*Excerpted data:*
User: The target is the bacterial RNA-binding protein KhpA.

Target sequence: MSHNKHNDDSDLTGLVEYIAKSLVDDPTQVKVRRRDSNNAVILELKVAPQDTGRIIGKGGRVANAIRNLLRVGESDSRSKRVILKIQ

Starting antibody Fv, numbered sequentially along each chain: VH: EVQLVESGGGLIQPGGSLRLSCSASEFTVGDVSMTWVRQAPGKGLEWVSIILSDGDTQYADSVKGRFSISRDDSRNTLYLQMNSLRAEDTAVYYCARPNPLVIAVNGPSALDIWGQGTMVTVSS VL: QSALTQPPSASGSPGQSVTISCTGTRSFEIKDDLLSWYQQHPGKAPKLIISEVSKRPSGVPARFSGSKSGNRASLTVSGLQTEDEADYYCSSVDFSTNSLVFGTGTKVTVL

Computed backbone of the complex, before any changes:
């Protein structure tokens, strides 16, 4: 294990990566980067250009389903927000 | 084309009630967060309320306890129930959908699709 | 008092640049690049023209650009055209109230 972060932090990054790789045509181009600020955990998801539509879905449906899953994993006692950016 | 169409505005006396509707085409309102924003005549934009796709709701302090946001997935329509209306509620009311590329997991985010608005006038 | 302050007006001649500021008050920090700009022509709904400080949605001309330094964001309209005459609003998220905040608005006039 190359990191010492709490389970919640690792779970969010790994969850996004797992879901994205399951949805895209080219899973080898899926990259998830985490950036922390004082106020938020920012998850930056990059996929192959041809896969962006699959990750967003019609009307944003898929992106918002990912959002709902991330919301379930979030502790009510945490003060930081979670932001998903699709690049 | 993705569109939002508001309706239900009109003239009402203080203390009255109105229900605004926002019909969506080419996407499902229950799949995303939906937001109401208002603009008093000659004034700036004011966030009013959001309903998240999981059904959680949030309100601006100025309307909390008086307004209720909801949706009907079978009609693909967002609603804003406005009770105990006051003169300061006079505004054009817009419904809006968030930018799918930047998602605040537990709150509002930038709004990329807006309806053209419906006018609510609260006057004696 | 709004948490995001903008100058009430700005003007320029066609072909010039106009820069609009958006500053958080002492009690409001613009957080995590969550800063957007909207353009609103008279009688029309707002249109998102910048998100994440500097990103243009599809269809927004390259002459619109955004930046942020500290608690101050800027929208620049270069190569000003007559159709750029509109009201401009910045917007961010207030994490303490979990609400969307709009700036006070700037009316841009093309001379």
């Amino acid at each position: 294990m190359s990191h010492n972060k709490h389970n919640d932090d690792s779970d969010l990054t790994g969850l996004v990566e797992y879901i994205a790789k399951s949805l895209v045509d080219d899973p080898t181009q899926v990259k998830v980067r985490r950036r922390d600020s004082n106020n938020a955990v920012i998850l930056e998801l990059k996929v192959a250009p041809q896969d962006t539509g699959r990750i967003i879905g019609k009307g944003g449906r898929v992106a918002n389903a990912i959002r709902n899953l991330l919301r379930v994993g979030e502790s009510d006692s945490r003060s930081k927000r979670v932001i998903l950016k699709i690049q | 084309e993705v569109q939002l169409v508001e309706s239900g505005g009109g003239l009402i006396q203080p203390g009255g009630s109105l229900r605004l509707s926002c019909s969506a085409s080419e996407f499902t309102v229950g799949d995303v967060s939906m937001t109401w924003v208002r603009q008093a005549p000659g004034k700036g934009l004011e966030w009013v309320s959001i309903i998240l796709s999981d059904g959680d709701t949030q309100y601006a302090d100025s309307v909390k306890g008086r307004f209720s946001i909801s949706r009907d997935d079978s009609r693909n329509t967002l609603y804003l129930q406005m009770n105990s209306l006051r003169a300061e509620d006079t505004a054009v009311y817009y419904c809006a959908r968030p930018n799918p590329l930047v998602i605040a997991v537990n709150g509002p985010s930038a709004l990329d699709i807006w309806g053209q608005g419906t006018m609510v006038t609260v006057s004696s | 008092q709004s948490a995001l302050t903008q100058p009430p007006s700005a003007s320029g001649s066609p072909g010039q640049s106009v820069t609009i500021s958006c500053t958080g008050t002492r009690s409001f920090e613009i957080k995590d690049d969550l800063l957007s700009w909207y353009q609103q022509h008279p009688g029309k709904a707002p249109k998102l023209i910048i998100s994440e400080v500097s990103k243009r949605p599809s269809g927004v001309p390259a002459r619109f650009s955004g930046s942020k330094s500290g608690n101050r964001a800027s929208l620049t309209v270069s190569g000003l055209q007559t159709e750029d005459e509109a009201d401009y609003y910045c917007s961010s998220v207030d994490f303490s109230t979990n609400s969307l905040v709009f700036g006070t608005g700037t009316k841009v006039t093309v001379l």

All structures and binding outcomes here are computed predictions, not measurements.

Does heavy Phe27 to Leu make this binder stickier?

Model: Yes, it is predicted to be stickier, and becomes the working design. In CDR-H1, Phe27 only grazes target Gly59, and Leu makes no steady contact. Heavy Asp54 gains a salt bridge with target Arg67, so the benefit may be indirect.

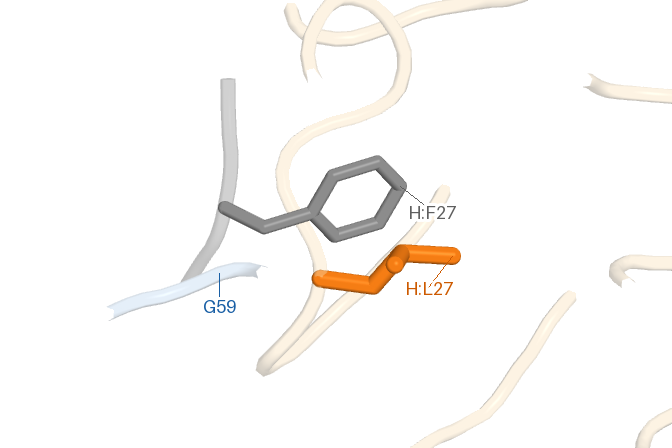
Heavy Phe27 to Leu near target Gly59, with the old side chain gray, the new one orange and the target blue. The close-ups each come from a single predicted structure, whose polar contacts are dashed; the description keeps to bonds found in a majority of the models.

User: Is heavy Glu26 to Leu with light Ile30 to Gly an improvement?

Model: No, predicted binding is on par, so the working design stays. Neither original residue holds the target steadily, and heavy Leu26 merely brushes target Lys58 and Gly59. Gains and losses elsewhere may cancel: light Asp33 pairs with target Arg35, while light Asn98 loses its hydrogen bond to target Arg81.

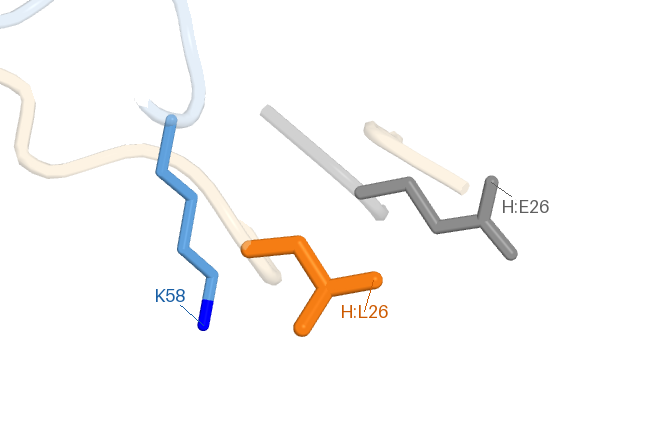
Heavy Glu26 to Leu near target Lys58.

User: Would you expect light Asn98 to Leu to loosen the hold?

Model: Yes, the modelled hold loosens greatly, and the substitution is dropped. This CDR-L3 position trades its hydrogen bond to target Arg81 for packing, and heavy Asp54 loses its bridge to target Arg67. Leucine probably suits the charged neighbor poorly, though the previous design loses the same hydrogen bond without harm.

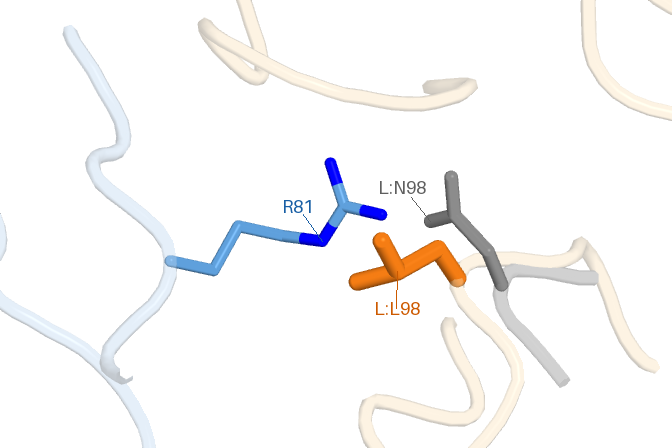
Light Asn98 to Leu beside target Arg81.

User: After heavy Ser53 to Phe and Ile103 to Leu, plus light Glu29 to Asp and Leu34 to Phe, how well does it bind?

*Goal of the exercise:*
Each record above goes into the copy unchanged; the pictures do not.

*Answer to this problem:*
User: The target is the bacterial RNA-binding protein KhpA.

Target sequence: MSHNKHNDDSDLTGLVEYIAKSLVDDPTQVKVRRRDSNNAVILELKVAPQDTGRIIGKGGRVANAIRNLLRVGESDSRSKRVILKIQ

Starting antibody Fv, numbered sequentially along each chain: VH: EVQLVESGGGLIQPGGSLRLSCSASEFTVGDVSMTWVRQAPGKGLEWVSIILSDGDTQYADSVKGRFSISRDDSRNTLYLQMNSLRAEDTAVYYCARPNPLVIAVNGPSALDIWGQGTMVTVSS VL: QSALTQPPSASGSPGQSVTISCTGTRSFEIKDDLLSWYQQHPGKAPKLIISEVSKRPSGVPARFSGSKSGNRASLTVSGLQTEDEADYYCSSVDFSTNSLVFGTGTKVTVL

Computed backbone of the complex, before any changes:
């Protein structure tokens, strides 16, 4: 294990990566980067250009389903927000 | 084309009630967060309320306890129930959908699709 | 008092640049690049023209650009055209109230 972060932090990054790789045509181009600020955990998801539509879905449906899953994993006692950016 | 169409505005006396509707085409309102924003005549934009796709709701302090946001997935329509209306509620009311590329997991985010608005006038 | 302050007006001649500021008050920090700009022509709904400080949605001309330094964001309209005459609003998220905040608005006039 190359990191010492709490389970919640690792779970969010790994969850996004797992879901994205399951949805895209080219899973080898899926990259998830985490950036922390004082106020938020920012998850930056990059996929192959041809896969962006699959990750967003019609009307944003898929992106918002990912959002709902991330919301379930979030502790009510945490003060930081979670932001998903699709690049 | 993705569109939002508001309706239900009109003239009402203080203390009255109105229900605004926002019909969506080419996407499902229950799949995303939906937001109401208002603009008093000659004034700036004011966030009013959001309903998240999981059904959680949030309100601006100025309307909390008086307004209720909801949706009907079978009609693909967002609603804003406005009770105990006051003169300061006079505004054009817009419904809006968030930018799918930047998602605040537990709150509002930038709004990329807006309806053209419906006018609510609260006057004696 | 709004948490995001903008100058009430700005003007320029066609072909010039106009820069609009958006500053958080002492009690409001613009957080995590969550800063957007909207353009609103008279009688029309707002249109998102910048998100994440500097990103243009599809269809927004390259002459619109955004930046942020500290608690101050800027929208620049270069190569000003007559159709750029509109009201401009910045917007961010207030994490303490979990609400969307709009700036006070700037009316841009093309001379």
């Amino acid at each position: 294990m190359s990191h010492n972060k709490h389970n919640d932090d690792s779970d969010l990054t790994g969850l996004v990566e797992y879901i994205a790789k399951s949805l895209v045509d080219d899973p080898t181009q899926v990259k998830v980067r985490r950036r922390d600020s004082n106020n938020a955990v920012i998850l930056e998801l990059k996929v192959a250009p041809q896969d962006t539509g699959r990750i967003i879905g019609k009307g944003g449906r898929v992106a918002n389903a990912i959002r709902n899953l991330l919301r379930v994993g979030e502790s009510d006692s945490r003060s930081k927000r979670v932001i998903l950016k699709i690049q | 084309e993705v569109q939002l169409v508001e309706s239900g505005g009109g003239l009402i006396q203080p203390g009255g009630s109105l229900r605004l509707s926002c019909s969506a085409s080419e996407f499902t309102v229950g799949d995303v967060s939906m937001t109401w924003v208002r603009q008093a005549p000659g004034k700036g934009l004011e966030w009013v309320s959001i309903i998240l796709s999981d059904g959680d709701t949030q309100y601006a302090d100025s309307v909390k306890g008086r307004f209720s946001i909801s949706r009907d997935d079978s009609r693909n329509t967002l609603y804003l129930q406005m009770n105990s209306l006051r003169a300061e509620d006079t505004a054009v009311y817009y419904c809006a959908r968030p930018n799918p590329l930047v998602i605040a997991v537990n709150g509002p985010s930038a709004l990329d699709i807006w309806g053209q608005g419906t006018m609510v006038t609260v006057s004696s | 008092q709004s948490a995001l302050t903008q100058p009430p007006s700005a003007s320029g001649s066609p072909g010039q640049s106009v820069t609009i500021s958006c500053t958080g008050t002492r009690s409001f920090e613009i957080k995590d690049d969550l800063l957007s700009w909207y353009q609103q022509h008279p009688g029309k709904a707002p249109k998102l023209i910048i998100s994440e400080v500097s990103k243009r949605p599809s269809g927004v001309p390259a002459r619109f650009s955004g930046s942020k330094s500290g608690n101050r964001a800027s929208l620049t309209v270069s190569g000003l055209q007559t159709e750029d005459e509109a009201d401009y609003y910045c917007s961010s998220v207030d994490f303490s109230t979990n609400s969307l905040v709009f700036g006070t608005g700037t009316k841009v006039t093309v001379l």

All structures and binding outcomes here are computed predictions, not measurements.

Does heavy Phe27 to Leu make this binder stickier?

Model: Yes, it is predicted to be stickier, and becomes the working design. In CDR-H1, Phe27 only grazes target Gly59, and Leu makes no steady contact. Heavy Asp54 gains a salt bridge with target Arg67, so the benefit may be indirect.

Heavy Phe27 to Leu near target Gly59, with the old side chain gray, the new one orange and the target blue. The close-ups each come from a single predicted structure, whose polar contacts are dashed; the description keeps to bonds found in a majority of the models.

User: Is heavy Glu26 to Leu with light Ile30 to Gly an improvement?

Model: No, predicted binding is on par, so the working design stays. Neither original residue holds the target steadily, and heavy Leu26 merely brushes target Lys58 and Gly59. Gains and losses elsewhere may cancel: light Asp33 pairs with target Arg35, while light Asn98 loses its hydrogen bond to target Arg81.

Heavy Glu26 to Leu near target Lys58.

User: Would you expect light Asn98 to Leu to loosen the hold?

Model: Yes, the modelled hold loosens greatly, and the substitution is dropped. This CDR-L3 position trades its hydrogen bond to target Arg81 for packing, and heavy Asp54 loses its bridge to target Arg67. Leucine probably suits the charged neighbor poorly, though the previous design loses the same hydrogen bond without harm.

Light Asn98 to Leu beside target Arg81.

User: After heavy Ser53 to Phe and Ile103 to Leu, plus light Glu29 to Asp and Leu34 to Phe, how well does it bind?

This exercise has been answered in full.